她有过多种猜想,唯独没想到,匣子里装的是信件。
厚厚一摞信纸,署名全是她母亲。
看着那些熟悉的字迹,陆知意眼眶发热,忍不住落下泪来。
书信内容承载陆楠的喜怒哀乐,少女情窦初开,憧憬未来,到最后的平静说结束。
“一别两宽,各生欢喜,不见不念,相忘江湖……”
陆知意合上书信,脸颊湿漉一片。
那一刻,她觉得自己仿佛穿越和空间,看到那个执着追求挚爱的女孩,毫无征兆松开爱人的手。
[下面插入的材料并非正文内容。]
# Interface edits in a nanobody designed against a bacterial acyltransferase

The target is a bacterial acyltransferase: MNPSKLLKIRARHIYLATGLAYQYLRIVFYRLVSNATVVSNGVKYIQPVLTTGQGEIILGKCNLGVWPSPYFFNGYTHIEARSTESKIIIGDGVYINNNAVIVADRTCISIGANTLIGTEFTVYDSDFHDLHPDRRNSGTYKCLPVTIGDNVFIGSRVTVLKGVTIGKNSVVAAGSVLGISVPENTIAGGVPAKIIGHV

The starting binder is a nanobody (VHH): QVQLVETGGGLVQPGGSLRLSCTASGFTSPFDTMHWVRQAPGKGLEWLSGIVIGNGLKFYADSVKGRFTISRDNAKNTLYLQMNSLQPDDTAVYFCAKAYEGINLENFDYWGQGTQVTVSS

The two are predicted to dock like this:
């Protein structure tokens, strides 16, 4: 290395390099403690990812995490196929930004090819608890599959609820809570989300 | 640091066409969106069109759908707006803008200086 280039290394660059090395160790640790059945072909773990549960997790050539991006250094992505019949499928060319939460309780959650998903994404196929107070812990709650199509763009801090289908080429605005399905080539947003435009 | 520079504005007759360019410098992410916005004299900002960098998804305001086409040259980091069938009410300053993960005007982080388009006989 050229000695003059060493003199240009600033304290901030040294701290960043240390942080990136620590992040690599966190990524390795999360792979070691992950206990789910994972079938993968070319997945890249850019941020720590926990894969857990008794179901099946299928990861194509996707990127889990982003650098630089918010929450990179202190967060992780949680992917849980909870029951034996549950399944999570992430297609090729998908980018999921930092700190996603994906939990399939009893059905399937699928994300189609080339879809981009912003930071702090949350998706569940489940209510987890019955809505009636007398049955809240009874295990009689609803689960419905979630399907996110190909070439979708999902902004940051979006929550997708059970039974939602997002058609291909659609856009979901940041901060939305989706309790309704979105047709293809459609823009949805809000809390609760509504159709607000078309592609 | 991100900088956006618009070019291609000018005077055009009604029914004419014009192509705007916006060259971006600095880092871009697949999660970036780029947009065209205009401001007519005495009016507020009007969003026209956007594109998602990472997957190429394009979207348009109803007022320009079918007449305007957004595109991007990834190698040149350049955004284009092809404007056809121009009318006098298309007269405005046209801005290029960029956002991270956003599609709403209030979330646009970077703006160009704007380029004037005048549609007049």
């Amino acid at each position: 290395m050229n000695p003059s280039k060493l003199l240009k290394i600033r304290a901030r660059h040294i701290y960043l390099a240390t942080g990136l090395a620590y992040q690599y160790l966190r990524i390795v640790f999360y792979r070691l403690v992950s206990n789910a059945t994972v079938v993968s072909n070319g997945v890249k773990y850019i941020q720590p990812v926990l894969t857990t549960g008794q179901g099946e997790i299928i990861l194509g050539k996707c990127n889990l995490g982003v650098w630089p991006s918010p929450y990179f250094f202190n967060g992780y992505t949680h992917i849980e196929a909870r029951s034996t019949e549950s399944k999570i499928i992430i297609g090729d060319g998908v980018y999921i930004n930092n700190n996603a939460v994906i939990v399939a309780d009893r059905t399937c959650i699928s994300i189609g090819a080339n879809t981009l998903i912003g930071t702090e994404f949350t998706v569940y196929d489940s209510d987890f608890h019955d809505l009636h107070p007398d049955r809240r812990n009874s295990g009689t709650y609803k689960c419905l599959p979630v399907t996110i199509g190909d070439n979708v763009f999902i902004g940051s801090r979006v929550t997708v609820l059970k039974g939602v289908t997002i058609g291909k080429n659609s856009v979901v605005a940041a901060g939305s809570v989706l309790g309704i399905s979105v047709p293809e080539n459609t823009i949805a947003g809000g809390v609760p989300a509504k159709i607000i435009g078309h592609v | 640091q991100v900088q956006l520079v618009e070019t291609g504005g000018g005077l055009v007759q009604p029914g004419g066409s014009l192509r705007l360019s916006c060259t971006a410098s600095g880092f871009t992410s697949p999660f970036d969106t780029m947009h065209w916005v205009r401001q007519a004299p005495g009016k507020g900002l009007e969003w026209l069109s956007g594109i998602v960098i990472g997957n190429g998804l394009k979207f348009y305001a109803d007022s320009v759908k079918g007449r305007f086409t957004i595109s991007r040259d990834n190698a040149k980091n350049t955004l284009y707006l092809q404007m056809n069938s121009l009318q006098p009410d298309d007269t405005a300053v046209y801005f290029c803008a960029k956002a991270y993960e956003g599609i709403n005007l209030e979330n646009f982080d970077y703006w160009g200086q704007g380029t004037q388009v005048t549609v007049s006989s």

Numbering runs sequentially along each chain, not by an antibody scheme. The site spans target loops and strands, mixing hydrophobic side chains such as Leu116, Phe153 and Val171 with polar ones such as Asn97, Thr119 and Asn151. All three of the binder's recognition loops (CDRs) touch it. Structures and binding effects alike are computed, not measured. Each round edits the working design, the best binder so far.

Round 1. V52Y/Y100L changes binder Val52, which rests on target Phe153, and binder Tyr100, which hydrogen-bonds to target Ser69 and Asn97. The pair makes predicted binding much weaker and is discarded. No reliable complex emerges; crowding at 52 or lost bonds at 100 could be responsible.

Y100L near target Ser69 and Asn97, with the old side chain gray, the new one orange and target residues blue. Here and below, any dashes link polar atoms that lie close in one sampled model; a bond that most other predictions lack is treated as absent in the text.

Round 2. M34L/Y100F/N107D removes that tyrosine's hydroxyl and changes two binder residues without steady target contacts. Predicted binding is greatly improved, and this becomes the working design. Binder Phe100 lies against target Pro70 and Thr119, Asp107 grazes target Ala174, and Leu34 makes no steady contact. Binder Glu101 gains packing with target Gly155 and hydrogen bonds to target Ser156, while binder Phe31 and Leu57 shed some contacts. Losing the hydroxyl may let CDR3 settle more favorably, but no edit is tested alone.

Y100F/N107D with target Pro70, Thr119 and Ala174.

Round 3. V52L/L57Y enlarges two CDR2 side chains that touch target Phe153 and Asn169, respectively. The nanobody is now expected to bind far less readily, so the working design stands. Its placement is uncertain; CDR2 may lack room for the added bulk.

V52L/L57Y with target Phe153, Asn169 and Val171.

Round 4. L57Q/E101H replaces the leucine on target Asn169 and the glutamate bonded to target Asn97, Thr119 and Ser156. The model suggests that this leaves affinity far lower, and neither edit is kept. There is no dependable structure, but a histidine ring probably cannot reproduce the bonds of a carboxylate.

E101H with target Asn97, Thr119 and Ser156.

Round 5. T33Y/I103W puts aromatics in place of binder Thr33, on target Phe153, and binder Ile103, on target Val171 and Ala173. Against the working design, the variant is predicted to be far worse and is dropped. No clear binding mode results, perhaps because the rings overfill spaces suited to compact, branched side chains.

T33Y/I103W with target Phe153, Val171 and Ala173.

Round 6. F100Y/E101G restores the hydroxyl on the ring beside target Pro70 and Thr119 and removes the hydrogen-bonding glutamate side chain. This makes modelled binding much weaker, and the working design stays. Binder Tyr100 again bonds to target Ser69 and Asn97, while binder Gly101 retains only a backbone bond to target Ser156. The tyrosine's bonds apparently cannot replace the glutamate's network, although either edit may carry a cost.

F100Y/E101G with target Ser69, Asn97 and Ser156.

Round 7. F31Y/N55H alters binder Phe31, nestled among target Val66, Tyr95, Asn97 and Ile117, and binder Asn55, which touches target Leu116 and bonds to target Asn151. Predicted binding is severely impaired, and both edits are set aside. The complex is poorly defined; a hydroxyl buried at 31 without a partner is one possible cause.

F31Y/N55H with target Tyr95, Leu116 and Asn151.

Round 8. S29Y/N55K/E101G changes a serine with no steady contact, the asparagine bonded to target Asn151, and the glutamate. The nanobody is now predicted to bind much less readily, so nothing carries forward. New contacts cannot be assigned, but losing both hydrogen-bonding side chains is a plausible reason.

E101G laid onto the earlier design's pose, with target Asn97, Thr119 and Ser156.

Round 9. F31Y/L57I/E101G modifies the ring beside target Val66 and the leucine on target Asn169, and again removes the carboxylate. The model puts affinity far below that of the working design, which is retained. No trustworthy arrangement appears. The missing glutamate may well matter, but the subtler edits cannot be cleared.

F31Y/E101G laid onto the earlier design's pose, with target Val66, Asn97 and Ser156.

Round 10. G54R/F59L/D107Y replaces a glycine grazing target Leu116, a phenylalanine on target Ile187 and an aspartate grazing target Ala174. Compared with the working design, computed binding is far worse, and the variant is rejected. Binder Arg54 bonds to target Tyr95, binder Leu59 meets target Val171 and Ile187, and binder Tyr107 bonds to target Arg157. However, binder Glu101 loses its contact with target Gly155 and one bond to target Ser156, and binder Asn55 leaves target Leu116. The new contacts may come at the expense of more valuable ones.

透过文字都能真切感受到她对商越浓烈的,可偏偏就是这么一个对感情执着的人,居然会……
从这些保存的书信上看,确实是母亲背弃了商越。
可是为什么呢?
如果她真的不爱商越,又怎么会嫁给傅朗川,透过他那张脸去思念另一个人?
陆知意视线再次落在书信上,也许,她能从商越给母亲的信件找到答案。
她跌跌撞撞站起来,趿着拖鞋就下楼。
她来的匆忙,除了司机,保镖一个都没带。
推开厚重的铁门,望着熟悉又陌生的庭院景色,陆知意有一瞬间的呆愣。
傅朗川被踢出董事会后,这里的佣人陆续离开,此刻,偌大的愿意略显得荒凉。
一阵子没人打理的缘故,亭台楼阁堆满了落叶。
曾经程薇细心打理的玫瑰园,几多红玫瑰稀稀疏疏开着花。
陆知意脚步在这里短暂停留,就直奔记忆中的阁楼而入。
程薇登堂入室后,属于母亲的一切值钱都被拿走,其余的全都被堆放在阁楼。
她从自己墙壁藏的暗格里,找出那把打开阁楼的钥匙。
阁楼七八年没人开过,推门进去,一股刺鼻的霉臭味扑面而来。
陆知意捂着嘴咳嗽,蹲下身子找东西。
母亲去世的时候,她年纪还小,能做的事少之又少,能留住这些东西,也是废了老大劲。
若不是看到商越保留的信件,她不会想到来阁楼找线索。
阁楼的东西很多也很乱,她废了好大劲儿,才从最底部翻出个木盒。
陆知意也顾不得周围脏乱,用工具撬开了锁,一摞信件掉落的下来。
还不等她去捡掉落的信件,阁楼门外突然出现一个人影。
陆知意下意识回头去看,一眼看到神色阴鸷的傅明月,心中警铃大作,本能的朝后退了两步。